You might find the following helpful :

Originating with Poincare (1905) and before, structural realism (hence forth SR) is a view of scientific theory change asserts that equations, that are retained across instances of theory change, pick out relations that are at least approximately true. This, supporters claim, explains why such equations can be successfully retained across an instance of theory change. While SR commits to knowledge of structure, (i.e. the equations that describe relations) it does not commit to knowledge of the nature of the entities in the retained equations. For its supporters, such as Worrall, SR represents a congenial compromise position that accommodates the main argument from the "no-miracles" argument for scientific realism (Worrall, 1989). "No-Miracles" is the thesis that the success of science stands in need of explanation, the explanation being that successful theories are successful because they are, at least, approximately true. SR's restrictions on the knowledge of "nature" rec ognises that much of the constituents of science do not survive instances of theory change. Entities such as "ether" and "caloric" are cases in point.
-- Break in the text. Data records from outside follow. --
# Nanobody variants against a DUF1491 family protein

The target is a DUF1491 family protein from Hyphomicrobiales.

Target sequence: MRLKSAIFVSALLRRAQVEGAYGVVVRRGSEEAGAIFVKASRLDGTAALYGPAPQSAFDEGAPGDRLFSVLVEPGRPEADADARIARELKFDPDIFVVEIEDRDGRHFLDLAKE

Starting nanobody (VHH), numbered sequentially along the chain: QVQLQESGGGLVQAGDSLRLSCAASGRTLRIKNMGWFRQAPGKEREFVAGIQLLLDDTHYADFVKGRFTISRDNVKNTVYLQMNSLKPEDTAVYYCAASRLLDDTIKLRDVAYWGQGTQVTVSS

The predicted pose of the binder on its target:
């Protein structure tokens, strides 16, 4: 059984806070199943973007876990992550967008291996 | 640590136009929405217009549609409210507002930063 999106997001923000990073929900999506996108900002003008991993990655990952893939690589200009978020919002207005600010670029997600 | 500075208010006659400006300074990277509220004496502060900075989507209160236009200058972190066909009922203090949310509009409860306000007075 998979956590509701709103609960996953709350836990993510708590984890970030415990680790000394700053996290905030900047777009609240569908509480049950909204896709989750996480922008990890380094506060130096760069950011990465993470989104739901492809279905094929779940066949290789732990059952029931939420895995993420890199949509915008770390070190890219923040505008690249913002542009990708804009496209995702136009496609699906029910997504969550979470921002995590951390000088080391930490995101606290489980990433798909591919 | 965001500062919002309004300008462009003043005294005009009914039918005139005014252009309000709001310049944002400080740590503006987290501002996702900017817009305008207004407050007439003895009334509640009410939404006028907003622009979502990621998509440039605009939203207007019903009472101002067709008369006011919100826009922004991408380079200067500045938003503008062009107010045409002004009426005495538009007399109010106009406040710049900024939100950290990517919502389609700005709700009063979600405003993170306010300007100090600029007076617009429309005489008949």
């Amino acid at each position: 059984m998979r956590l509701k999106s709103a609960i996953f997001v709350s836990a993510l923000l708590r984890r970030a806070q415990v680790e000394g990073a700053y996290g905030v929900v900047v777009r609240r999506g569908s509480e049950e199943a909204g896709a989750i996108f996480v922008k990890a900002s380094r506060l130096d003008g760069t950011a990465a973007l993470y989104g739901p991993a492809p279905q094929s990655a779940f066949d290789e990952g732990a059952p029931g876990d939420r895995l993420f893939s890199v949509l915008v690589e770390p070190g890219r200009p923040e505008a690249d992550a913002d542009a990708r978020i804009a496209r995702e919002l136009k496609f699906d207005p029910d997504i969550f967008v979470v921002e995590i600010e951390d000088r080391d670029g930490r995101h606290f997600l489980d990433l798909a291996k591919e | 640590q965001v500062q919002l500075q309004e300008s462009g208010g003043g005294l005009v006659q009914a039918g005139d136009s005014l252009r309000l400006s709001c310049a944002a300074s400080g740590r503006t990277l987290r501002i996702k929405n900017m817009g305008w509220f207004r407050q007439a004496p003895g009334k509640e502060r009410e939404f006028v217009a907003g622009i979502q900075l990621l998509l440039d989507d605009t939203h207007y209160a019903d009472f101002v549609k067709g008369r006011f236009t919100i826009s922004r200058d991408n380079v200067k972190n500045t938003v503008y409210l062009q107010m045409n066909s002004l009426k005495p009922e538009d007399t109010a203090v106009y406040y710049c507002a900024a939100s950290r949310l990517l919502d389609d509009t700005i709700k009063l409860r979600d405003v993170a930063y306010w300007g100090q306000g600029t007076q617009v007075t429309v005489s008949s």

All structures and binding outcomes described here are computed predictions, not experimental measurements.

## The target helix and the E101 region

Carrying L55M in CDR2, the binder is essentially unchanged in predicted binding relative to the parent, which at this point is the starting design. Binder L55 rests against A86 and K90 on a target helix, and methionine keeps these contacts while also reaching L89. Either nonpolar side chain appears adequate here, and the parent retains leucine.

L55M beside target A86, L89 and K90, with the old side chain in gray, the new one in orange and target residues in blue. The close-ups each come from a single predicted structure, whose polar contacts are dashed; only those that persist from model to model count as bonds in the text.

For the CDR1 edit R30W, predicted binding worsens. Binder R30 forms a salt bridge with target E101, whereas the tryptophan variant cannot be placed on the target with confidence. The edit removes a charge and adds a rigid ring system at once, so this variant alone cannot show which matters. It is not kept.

However, SR has been subject to considerable criticism recently, most notably by Psillos (1995, 1999, 2001). Psillos argues that the structure/nature distinction provides an implausible version of nature. Structure and nature form a continuum for Psillos. They are not wholly distinct since much of what one might consider "nature" is expressed by laws that entities obey, laws that come in the form of equations, i.e. structure. For example, part of lights "nature" in several classical theo ries of light is that it propagates as a transverse wave, but this "nature" is expressed in equations that survived instances of theory change. (Daniel McArthur, 'Recent Debates over Structural Realism', Journal for General Philosophy of Science / Zeitschrift für allgemeine Wissenschaftstheorie, Vol. 37, No. 2 (Oct., 2006), pp. 209-224 : 209-10.)

You are already familiar with Worrall's work. A useful next step might be to read Psillos, who raises real difficulties for SR.
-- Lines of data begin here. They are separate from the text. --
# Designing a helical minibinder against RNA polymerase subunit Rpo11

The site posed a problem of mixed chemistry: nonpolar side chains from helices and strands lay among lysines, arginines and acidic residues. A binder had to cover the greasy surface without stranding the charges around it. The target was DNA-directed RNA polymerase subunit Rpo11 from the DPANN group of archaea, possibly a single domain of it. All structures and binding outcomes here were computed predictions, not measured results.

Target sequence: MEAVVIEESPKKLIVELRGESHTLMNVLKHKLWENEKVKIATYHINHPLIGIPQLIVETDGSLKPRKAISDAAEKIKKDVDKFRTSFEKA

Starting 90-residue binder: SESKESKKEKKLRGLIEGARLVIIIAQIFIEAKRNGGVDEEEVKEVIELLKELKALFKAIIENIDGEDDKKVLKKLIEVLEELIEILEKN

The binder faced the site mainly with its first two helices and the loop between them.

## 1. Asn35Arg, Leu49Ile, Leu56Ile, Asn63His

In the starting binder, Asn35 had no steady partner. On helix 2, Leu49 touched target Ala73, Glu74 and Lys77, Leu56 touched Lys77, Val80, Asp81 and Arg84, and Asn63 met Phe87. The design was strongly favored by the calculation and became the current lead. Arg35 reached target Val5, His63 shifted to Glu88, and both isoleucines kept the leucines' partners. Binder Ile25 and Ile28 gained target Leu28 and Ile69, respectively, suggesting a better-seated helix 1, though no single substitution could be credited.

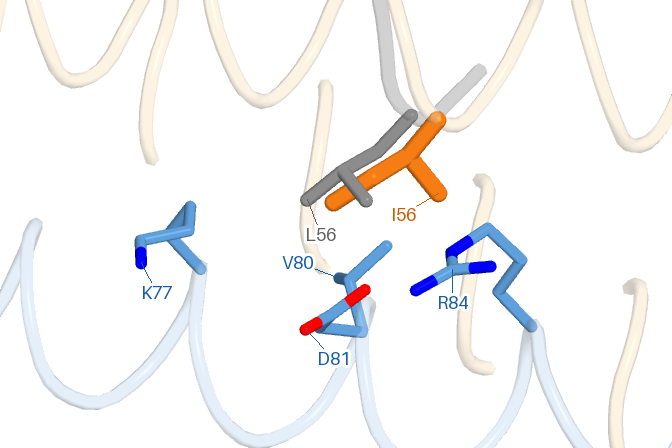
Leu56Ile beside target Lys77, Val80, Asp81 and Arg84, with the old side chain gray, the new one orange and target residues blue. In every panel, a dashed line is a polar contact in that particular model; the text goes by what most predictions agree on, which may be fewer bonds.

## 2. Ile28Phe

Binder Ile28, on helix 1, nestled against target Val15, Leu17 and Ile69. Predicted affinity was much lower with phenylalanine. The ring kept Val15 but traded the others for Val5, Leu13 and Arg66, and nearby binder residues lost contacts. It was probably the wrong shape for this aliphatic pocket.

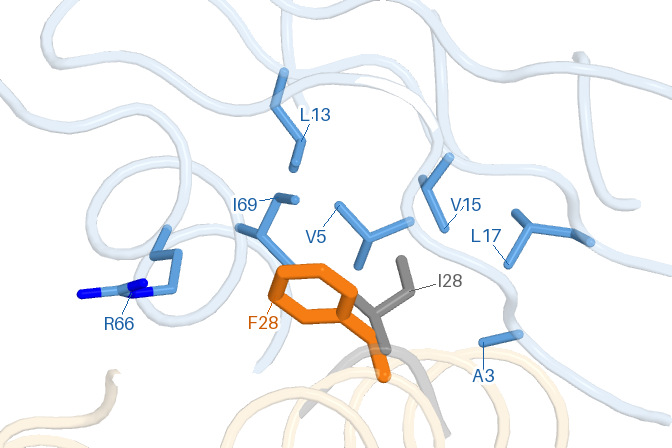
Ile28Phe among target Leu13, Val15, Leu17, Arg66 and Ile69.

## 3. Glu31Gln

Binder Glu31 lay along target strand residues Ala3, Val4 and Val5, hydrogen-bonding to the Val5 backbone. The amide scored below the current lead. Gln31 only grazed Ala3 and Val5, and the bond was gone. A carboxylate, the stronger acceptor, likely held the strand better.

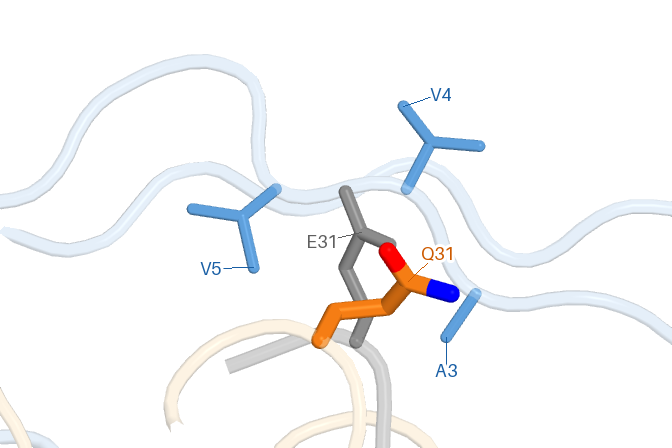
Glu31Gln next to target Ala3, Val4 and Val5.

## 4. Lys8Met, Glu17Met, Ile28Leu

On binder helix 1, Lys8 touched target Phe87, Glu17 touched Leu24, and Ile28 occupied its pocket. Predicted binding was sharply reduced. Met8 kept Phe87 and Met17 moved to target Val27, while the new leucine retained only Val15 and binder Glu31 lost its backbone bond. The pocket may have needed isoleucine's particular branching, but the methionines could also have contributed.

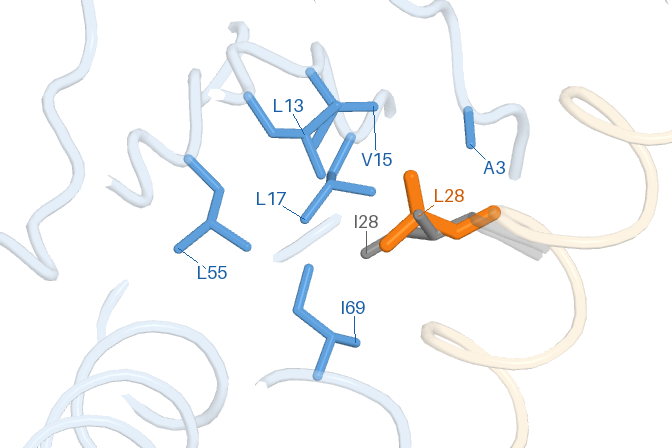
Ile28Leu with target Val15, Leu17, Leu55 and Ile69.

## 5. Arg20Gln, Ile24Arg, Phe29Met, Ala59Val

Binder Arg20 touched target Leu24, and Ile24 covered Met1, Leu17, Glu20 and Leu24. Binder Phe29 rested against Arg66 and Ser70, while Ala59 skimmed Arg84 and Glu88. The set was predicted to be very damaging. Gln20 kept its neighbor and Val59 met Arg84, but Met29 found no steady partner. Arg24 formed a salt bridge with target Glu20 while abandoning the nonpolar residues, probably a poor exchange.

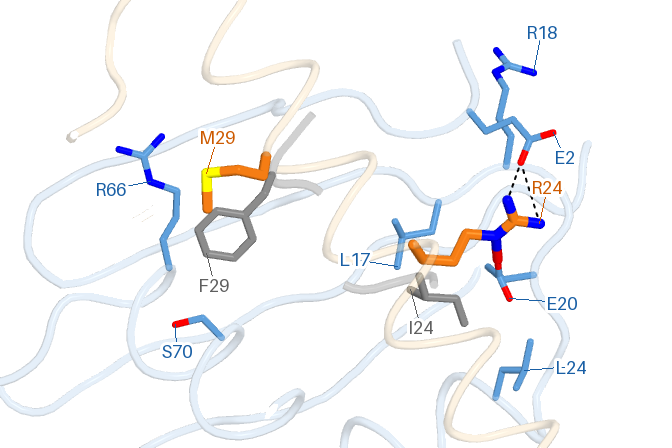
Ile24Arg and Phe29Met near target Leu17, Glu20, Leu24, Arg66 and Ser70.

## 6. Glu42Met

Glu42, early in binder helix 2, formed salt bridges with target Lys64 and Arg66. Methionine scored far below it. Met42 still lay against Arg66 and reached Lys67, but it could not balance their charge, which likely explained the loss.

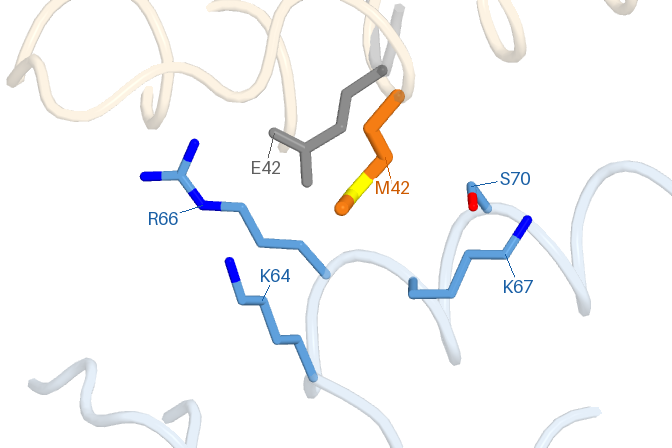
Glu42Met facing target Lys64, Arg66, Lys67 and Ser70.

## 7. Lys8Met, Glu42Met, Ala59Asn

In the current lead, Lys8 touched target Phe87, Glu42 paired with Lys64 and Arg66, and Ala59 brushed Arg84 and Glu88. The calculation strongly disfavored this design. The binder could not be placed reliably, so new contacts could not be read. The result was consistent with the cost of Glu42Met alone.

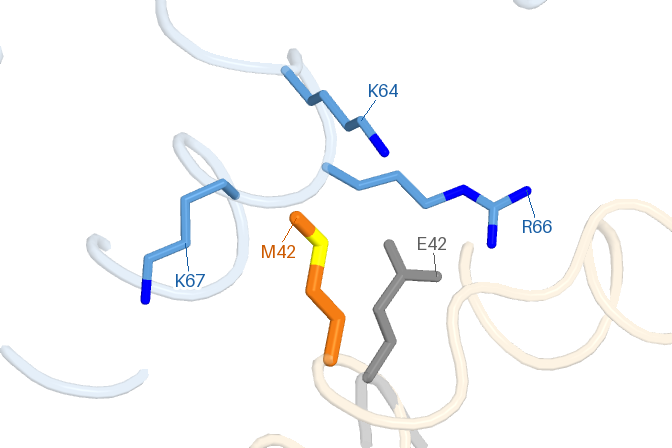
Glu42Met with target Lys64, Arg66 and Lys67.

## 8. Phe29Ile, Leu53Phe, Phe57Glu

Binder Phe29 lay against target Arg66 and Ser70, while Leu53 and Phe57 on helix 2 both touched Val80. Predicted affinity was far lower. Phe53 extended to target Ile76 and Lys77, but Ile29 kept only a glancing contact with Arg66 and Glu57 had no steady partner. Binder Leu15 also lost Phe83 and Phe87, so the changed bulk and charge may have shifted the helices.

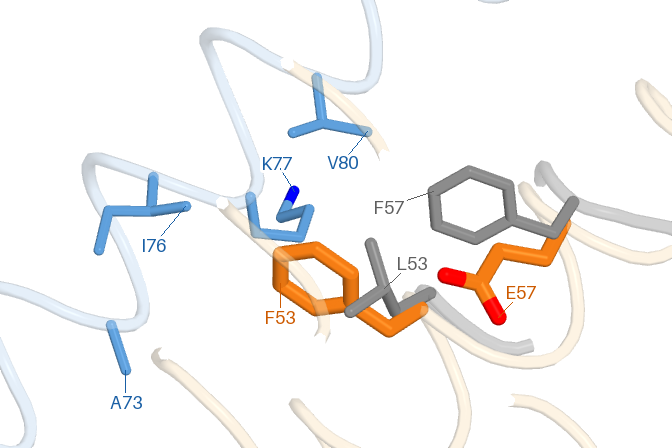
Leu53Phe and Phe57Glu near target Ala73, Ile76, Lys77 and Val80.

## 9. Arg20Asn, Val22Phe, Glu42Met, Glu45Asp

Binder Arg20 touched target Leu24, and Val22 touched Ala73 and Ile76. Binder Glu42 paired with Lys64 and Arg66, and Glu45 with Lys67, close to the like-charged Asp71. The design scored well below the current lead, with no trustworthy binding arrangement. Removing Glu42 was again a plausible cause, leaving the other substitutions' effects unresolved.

Poincare, H.: 1905, 'Science and Hypothesis', reprinted in H. Poincare (1913), The Foundations of Science, The Science Press, Lancaster. (Many later reprints.)

Psillos, S.: 1995, Ts Structural realism the Best of Both Worlds?', Dialectica 49,15-46.
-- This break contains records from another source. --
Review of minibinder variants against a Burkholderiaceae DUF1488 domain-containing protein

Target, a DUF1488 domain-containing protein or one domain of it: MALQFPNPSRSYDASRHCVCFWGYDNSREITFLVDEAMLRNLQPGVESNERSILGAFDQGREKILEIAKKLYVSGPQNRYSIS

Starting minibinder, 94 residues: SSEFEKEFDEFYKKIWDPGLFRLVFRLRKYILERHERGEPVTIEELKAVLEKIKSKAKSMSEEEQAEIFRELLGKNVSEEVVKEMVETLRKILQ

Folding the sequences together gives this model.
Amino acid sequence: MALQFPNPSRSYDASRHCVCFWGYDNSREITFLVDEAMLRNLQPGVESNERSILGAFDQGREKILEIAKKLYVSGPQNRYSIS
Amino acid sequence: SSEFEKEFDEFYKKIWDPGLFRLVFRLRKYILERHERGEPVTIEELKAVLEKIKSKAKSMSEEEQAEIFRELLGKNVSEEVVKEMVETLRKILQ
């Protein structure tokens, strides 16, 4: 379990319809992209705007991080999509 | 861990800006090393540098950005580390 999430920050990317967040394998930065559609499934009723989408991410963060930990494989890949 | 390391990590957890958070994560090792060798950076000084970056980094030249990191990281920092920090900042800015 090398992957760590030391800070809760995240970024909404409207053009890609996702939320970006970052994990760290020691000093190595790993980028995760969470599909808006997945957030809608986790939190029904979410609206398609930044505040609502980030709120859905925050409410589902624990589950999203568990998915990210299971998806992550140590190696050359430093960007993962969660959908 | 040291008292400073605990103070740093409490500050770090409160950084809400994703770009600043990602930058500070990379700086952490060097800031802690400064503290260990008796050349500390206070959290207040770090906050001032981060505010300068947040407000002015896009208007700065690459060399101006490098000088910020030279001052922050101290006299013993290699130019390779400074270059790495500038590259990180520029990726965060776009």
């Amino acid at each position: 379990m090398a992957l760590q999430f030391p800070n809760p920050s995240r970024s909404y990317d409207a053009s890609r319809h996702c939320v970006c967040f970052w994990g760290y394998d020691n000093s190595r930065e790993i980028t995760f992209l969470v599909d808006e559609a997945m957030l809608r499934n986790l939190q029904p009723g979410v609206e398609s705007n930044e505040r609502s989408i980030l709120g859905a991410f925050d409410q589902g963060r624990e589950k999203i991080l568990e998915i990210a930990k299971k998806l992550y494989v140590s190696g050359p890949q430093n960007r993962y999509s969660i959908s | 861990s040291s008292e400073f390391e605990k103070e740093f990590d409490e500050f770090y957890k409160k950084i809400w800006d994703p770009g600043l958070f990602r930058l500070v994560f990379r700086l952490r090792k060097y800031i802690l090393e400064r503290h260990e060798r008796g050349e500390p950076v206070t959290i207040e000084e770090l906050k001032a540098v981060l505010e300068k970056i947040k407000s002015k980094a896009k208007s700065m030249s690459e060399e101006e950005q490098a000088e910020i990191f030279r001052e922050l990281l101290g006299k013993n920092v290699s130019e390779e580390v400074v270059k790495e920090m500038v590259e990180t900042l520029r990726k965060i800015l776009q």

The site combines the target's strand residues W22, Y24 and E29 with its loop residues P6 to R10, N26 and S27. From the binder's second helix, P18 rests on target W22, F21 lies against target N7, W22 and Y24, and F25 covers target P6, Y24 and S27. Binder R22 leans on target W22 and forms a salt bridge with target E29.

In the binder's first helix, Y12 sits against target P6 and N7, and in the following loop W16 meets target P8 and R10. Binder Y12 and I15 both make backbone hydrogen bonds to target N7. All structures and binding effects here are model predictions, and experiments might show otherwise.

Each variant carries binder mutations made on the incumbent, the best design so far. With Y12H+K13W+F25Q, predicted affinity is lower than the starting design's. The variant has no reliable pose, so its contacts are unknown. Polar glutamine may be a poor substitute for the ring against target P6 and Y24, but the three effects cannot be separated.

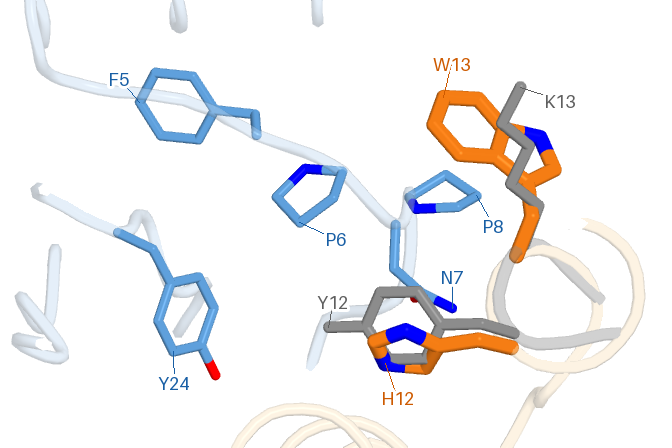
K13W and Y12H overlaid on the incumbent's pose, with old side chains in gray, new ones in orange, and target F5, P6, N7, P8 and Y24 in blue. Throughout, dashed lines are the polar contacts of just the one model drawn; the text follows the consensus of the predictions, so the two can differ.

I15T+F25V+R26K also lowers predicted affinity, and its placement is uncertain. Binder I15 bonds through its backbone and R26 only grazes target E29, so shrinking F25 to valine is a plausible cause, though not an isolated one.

Psillos, S.: 1999, Scientific Realism: How Science Tracks Truth, Routledge, London.

Psillos, S.: 2001, Ts Structural Realism Possible?', Philosophy of Science (Proceedings) 68, 13-24.

  • Ah, okay. That makes sense. And yeah, it kind of seems like Psillos missed the point? Perhaps he's right in saying that the nature/structure distinction is a little bit off or poorly defined but it still stands that new theories mathematically retain old theories (as a matter of necessity). So perhaps it is better to say that you can only understand the nature of an entity/of unobserved entities by reference to the equations that describe them. Their qualitative nature is beyond our reach. Jun 17, 2018 at 8:43
  • 1
    Thanks for reply. If Psillos has stimulated a reaction, even if a negative one, perhaps that puts you one step ahead towards clarification. Best - Geoff.